▶ _About this exercise_
The lines to copy are those in the records below that hold the word "positive".

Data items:
◇ ◇ ◇ ◇ ◇ ◇ ◇
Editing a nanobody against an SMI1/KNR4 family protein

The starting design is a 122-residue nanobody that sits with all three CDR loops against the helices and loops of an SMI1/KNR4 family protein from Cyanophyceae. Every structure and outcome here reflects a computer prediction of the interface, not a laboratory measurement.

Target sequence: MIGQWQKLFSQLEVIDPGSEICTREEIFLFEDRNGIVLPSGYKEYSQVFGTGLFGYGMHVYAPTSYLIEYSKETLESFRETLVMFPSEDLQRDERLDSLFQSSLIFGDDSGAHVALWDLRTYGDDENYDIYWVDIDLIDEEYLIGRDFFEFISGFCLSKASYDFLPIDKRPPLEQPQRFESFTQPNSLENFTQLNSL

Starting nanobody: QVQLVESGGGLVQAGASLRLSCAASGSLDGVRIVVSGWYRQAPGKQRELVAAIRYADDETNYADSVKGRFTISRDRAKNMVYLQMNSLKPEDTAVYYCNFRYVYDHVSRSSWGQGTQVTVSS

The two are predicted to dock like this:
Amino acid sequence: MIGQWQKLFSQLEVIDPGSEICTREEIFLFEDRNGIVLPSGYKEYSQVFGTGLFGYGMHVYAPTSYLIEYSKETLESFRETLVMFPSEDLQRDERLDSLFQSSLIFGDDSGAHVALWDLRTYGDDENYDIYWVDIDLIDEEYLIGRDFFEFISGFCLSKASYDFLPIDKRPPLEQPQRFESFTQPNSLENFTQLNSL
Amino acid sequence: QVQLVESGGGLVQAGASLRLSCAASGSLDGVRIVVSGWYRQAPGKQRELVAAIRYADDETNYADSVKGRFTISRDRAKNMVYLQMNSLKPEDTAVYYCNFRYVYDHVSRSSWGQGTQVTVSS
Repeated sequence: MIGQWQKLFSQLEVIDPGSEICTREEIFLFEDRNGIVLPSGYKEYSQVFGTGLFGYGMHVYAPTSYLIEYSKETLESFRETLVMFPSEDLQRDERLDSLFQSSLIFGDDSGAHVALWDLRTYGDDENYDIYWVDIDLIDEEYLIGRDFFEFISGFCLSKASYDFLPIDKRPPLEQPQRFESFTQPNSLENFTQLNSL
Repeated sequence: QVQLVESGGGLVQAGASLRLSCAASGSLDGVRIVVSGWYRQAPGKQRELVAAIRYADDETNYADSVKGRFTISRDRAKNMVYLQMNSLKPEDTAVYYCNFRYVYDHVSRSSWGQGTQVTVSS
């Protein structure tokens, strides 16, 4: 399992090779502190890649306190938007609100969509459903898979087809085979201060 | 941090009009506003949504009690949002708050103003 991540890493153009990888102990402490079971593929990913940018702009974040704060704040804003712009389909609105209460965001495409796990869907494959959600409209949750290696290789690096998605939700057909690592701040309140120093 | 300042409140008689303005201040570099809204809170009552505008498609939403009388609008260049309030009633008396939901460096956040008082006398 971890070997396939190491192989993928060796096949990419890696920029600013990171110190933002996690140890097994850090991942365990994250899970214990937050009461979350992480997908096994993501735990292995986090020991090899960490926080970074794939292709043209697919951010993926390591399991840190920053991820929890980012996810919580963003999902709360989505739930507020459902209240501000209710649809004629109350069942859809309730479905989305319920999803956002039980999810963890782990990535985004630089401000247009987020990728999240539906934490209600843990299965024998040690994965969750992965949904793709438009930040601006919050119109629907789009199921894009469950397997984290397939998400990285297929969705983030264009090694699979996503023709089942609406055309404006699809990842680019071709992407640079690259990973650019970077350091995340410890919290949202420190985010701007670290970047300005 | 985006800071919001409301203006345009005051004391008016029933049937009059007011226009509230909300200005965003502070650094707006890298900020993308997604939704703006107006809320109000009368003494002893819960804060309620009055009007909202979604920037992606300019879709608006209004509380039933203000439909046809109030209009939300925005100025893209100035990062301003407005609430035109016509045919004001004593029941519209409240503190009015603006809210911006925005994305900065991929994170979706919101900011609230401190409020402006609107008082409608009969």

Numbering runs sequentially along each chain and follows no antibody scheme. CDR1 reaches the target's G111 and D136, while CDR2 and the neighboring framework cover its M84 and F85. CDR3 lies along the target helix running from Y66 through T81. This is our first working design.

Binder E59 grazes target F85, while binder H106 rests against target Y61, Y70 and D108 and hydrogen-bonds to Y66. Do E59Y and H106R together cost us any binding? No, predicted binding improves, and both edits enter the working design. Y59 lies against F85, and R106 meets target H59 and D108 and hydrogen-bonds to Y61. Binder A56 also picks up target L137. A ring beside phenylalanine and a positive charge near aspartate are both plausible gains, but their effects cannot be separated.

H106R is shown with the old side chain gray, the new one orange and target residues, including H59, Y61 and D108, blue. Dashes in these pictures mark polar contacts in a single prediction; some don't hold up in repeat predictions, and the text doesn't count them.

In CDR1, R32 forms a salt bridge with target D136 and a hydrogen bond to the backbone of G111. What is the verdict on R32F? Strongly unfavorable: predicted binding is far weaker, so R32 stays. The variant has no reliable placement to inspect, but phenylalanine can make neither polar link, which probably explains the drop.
◇ ◇ ◇ ◇ ◇ ◇ ◇
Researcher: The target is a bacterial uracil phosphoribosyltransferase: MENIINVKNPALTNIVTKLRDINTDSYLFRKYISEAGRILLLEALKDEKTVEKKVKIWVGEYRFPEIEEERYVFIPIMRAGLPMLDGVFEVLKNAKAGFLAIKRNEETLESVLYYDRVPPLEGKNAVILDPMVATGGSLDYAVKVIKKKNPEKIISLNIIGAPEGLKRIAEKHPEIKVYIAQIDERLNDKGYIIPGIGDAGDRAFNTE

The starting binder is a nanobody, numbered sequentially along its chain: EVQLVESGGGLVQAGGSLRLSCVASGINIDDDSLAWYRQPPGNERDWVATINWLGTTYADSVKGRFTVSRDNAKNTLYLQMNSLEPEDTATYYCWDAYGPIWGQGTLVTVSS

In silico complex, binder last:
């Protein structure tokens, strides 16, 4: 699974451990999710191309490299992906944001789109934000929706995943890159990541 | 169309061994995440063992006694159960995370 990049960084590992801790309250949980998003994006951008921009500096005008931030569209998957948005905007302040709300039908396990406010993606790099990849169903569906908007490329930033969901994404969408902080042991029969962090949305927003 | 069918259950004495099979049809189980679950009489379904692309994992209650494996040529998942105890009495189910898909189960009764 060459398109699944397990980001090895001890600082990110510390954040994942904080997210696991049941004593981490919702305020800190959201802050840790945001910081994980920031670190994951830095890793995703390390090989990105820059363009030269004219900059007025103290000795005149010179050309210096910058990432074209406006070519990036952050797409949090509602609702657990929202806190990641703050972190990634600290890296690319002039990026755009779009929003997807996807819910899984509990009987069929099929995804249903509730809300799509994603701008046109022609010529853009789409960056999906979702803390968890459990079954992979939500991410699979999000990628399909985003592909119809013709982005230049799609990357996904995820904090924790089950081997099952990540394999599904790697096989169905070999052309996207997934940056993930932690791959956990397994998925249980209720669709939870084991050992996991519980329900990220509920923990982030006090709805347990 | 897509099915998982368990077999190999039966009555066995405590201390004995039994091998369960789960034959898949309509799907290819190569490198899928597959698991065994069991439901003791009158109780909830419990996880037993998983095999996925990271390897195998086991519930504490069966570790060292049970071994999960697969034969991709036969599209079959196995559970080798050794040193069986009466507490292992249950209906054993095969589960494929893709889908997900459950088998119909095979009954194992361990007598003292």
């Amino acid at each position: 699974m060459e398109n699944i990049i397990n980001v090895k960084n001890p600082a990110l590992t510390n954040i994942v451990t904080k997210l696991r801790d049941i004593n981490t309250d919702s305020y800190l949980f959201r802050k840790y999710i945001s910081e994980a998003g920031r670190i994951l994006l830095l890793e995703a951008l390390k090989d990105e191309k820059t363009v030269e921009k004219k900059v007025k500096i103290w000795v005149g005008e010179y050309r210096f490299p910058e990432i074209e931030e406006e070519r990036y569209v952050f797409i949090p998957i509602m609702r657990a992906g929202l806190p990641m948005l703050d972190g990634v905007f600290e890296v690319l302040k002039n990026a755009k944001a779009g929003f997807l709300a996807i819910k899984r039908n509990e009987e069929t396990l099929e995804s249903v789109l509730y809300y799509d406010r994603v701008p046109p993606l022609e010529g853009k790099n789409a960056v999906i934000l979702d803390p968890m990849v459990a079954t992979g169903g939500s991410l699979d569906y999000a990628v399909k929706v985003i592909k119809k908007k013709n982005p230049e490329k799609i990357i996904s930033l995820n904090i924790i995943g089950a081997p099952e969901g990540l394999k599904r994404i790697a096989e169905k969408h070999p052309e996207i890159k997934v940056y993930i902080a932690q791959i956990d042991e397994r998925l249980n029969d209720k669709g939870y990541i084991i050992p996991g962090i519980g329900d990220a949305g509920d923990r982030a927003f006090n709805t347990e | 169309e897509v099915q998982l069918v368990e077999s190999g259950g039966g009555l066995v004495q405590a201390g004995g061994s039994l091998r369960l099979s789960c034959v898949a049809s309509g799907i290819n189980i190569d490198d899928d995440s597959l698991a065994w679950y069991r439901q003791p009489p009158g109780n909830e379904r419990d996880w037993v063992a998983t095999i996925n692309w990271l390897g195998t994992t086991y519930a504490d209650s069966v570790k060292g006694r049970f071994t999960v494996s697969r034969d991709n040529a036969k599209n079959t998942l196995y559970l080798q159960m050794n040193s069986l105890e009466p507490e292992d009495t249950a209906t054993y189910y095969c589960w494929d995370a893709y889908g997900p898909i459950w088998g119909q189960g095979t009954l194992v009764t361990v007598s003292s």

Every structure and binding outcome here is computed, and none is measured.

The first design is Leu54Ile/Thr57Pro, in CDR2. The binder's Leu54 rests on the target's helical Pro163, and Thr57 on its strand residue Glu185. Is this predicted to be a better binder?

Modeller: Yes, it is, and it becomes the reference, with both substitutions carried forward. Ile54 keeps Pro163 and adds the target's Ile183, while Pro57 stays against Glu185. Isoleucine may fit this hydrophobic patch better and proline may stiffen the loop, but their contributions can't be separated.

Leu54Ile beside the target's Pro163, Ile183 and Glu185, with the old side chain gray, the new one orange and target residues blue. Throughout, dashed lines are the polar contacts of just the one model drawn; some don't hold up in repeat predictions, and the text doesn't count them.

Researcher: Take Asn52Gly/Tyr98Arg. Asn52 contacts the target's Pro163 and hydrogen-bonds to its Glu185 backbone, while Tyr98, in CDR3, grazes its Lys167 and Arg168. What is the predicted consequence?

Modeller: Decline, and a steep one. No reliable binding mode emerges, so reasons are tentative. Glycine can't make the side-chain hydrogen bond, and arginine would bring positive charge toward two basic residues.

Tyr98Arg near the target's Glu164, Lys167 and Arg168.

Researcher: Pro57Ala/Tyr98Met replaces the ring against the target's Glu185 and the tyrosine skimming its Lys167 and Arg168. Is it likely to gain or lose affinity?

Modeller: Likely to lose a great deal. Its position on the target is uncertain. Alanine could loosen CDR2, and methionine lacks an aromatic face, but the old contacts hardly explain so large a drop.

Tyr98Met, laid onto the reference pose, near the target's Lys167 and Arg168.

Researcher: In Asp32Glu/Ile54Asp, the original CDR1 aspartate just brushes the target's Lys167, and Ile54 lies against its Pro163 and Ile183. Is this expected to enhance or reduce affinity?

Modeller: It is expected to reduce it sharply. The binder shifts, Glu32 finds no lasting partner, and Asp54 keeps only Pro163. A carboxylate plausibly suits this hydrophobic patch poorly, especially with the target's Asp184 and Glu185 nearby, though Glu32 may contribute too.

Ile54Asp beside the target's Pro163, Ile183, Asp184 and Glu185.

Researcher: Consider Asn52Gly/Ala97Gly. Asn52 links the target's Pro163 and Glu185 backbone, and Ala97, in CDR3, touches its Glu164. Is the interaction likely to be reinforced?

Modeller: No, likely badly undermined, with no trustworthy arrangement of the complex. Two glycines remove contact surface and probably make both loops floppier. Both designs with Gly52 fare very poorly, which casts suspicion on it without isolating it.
◇ ◇ ◇ ◇ ◇ ◇ ◇
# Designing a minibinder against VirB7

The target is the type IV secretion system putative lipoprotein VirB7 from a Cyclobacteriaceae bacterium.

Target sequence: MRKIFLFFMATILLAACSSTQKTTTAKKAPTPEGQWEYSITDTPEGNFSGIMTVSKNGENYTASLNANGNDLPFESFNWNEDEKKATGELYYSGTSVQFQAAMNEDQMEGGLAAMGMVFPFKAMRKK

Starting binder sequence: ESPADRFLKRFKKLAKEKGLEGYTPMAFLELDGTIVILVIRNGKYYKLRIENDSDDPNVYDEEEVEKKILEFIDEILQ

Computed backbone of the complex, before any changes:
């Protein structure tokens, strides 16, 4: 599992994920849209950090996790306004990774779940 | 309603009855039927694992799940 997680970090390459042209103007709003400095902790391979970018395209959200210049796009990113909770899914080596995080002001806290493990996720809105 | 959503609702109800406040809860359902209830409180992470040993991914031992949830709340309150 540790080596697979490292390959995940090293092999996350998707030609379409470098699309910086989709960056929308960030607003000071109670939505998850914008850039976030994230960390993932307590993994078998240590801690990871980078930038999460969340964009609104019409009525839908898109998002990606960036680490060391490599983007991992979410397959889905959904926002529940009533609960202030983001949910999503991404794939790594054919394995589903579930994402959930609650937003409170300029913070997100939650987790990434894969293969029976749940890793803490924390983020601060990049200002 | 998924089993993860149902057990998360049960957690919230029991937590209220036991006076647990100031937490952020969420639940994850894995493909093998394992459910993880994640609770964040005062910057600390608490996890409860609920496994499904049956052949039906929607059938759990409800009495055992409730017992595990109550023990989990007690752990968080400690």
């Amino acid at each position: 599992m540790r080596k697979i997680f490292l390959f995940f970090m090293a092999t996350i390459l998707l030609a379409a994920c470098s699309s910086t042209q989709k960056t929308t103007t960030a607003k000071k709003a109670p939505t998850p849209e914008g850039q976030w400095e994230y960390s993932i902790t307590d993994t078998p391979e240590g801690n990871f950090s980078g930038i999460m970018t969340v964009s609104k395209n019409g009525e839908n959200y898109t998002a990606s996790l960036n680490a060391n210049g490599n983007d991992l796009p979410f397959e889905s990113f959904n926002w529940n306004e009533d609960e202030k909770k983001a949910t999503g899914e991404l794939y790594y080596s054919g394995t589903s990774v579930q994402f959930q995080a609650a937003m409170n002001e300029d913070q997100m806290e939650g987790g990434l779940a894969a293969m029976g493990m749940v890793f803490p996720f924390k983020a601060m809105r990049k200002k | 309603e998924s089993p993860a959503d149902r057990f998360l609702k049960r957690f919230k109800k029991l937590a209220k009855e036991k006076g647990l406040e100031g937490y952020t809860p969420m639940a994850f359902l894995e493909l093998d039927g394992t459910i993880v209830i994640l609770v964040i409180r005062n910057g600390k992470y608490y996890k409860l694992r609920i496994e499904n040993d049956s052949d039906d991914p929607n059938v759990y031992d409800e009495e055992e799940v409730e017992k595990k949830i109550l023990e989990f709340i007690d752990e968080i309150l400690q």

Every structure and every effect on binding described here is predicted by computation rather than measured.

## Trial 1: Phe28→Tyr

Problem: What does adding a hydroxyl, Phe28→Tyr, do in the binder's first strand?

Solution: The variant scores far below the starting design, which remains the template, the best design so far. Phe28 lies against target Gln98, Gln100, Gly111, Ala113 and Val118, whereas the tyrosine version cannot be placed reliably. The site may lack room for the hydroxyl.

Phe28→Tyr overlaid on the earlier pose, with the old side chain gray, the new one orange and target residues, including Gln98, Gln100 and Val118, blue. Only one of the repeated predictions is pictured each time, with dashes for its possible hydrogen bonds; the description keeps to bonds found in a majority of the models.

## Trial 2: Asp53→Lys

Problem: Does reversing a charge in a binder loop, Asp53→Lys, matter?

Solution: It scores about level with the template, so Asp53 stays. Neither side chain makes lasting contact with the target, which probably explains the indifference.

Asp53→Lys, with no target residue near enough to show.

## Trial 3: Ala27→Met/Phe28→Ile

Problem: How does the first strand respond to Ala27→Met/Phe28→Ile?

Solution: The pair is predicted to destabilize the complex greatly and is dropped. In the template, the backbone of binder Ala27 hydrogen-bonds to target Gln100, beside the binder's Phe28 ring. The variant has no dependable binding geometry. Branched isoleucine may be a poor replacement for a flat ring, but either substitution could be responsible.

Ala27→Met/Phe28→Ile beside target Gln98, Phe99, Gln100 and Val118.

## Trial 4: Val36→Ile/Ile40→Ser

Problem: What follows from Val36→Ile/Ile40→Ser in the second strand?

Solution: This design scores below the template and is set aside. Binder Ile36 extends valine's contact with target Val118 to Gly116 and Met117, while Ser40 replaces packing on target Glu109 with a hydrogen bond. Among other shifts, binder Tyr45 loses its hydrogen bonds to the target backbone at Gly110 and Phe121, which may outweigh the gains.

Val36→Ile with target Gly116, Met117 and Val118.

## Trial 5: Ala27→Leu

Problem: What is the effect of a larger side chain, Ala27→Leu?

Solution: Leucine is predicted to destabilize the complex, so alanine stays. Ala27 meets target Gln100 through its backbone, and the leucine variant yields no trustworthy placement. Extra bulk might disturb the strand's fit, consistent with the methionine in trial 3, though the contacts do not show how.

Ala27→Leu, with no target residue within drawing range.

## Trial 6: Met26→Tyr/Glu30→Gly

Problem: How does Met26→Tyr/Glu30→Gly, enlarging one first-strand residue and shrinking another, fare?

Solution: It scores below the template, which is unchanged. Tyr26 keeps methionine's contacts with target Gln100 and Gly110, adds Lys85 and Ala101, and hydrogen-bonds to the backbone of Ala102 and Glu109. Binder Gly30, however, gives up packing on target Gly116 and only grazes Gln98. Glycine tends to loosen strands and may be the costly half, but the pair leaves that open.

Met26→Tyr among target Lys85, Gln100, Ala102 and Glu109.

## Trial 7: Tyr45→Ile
◇ ◇ ◇ ◇ ◇ ◇ ◇
▶ _Your solution_
Binder E59 grazes target F85, while binder H106 rests against target Y61, Y70 and D108 and hydrogen-bonds to Y66. Do E59Y and H106R together cost us any binding? No, predicted binding improves, and both edits enter the working design. Y59 lies against F85, and R106 meets target H59 and D108 and hydrogen-bonds to Y61. Binder A56 also picks up target L137. A ring beside phenylalanine and a positive charge near aspartate are both plausible gains, but their effects cannot be separated.
Modeller: Decline, and a steep one. No reliable binding mode emerges, so reasons are tentative. Glycine can't make the side-chain hydrogen bond, and arginine would bring positive charge toward two basic residues.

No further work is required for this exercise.